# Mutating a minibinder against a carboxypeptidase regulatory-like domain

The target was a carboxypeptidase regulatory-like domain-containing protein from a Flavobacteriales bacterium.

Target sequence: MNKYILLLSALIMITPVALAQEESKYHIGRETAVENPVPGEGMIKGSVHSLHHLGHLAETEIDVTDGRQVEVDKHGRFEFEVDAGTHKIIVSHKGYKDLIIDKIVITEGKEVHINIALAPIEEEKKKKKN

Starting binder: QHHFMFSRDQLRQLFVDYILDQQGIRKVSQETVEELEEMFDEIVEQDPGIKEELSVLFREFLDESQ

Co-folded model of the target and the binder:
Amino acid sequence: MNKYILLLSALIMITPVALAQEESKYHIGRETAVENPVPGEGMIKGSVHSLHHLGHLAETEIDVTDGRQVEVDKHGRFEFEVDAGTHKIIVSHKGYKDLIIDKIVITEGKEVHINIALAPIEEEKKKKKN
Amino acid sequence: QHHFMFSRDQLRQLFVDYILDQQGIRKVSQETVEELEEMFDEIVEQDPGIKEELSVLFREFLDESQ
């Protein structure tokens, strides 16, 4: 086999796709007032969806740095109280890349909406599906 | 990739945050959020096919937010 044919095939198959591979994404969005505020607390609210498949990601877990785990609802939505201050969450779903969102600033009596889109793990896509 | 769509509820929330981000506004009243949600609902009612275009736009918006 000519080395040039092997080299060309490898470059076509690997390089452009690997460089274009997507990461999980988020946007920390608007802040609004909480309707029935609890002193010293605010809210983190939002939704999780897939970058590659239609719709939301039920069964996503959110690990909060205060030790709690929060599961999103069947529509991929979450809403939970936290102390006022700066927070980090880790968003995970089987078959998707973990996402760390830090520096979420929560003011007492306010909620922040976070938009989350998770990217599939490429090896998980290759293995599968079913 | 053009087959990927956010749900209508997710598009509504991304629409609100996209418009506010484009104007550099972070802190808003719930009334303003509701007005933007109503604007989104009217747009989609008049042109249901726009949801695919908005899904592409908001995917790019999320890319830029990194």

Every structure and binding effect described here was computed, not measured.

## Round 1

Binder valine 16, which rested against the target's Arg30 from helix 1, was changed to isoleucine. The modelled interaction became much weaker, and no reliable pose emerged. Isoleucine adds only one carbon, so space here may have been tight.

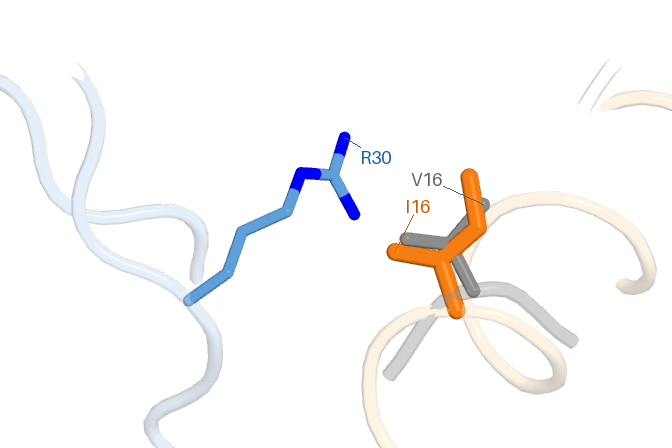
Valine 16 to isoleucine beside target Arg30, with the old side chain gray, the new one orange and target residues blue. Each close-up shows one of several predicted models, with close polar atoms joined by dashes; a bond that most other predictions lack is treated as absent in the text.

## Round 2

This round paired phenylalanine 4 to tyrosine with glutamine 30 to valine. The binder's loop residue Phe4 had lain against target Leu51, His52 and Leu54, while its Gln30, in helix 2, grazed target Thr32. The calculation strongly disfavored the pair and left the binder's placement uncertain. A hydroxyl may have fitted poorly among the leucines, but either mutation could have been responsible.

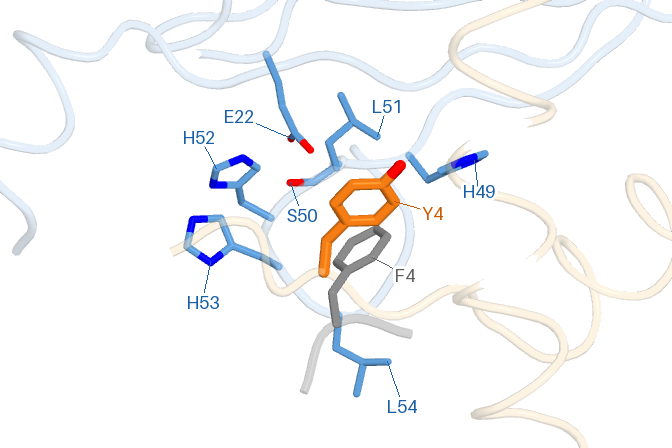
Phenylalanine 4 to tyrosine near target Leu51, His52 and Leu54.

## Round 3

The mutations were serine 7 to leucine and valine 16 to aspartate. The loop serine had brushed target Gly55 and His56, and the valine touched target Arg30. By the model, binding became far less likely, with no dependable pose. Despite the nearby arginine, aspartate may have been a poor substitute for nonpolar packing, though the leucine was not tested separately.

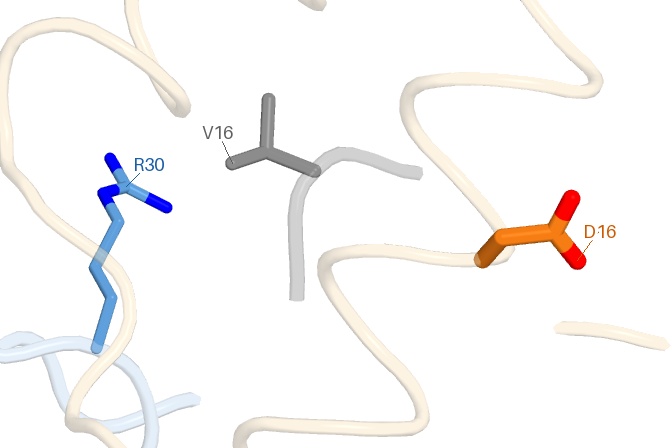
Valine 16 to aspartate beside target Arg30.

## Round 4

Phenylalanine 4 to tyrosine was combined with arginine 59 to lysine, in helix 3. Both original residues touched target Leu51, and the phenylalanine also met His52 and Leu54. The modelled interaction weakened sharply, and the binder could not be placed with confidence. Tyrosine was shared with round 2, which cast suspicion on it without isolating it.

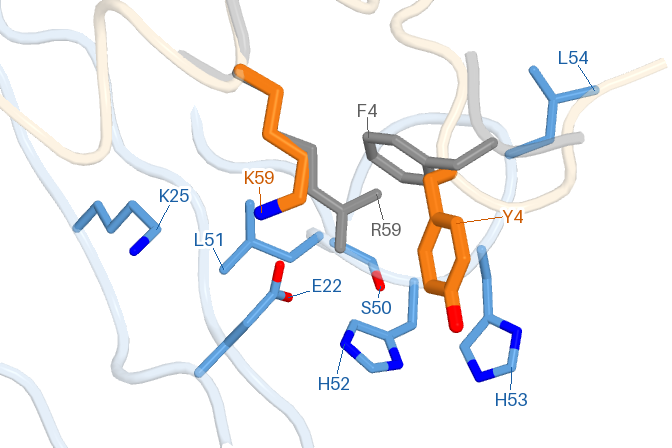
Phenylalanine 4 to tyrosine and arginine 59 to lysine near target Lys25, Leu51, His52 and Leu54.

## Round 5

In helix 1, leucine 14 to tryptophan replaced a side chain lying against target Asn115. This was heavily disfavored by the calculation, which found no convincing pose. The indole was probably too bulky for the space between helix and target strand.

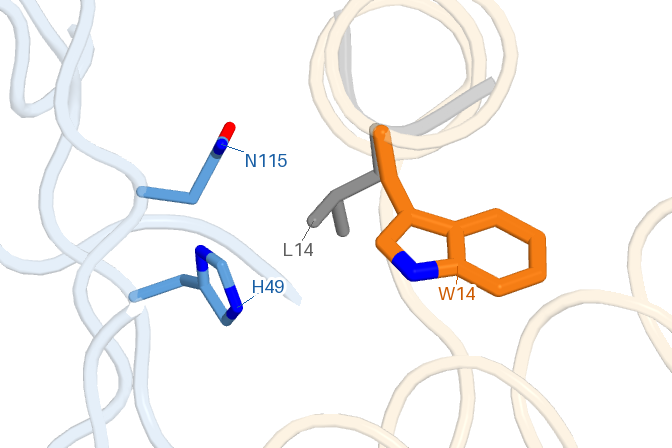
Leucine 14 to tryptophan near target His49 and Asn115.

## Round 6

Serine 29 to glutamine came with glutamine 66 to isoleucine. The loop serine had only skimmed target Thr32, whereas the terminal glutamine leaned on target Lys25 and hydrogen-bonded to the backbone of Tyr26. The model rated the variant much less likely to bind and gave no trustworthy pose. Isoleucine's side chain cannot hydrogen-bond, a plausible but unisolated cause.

(THE PROBLEM):
Copy here each line of the preceding records with "tyrosine" in it.

(COMPLETED TASK):
This round paired phenylalanine 4 to tyrosine with glutamine 30 to valine. The binder's loop residue Phe4 had lain against target Leu51, His52 and Leu54, while its Gln30, in helix 2, grazed target Thr32. The calculation strongly disfavored the pair and left the binder's placement uncertain. A hydroxyl may have fitted poorly among the leucines, but either mutation could have been responsible.
Phenylalanine 4 to tyrosine near target Leu51, His52 and Leu54.
Phenylalanine 4 to tyrosine was combined with arginine 59 to lysine, in helix 3. Both original residues touched target Leu51, and the phenylalanine also met His52 and Leu54. The modelled interaction weakened sharply, and the binder could not be placed with confidence. Tyrosine was shared with round 2, which cast suspicion on it without isolating it.
Phenylalanine 4 to tyrosine and arginine 59 to lysine near target Lys25, Leu51, His52 and Leu54.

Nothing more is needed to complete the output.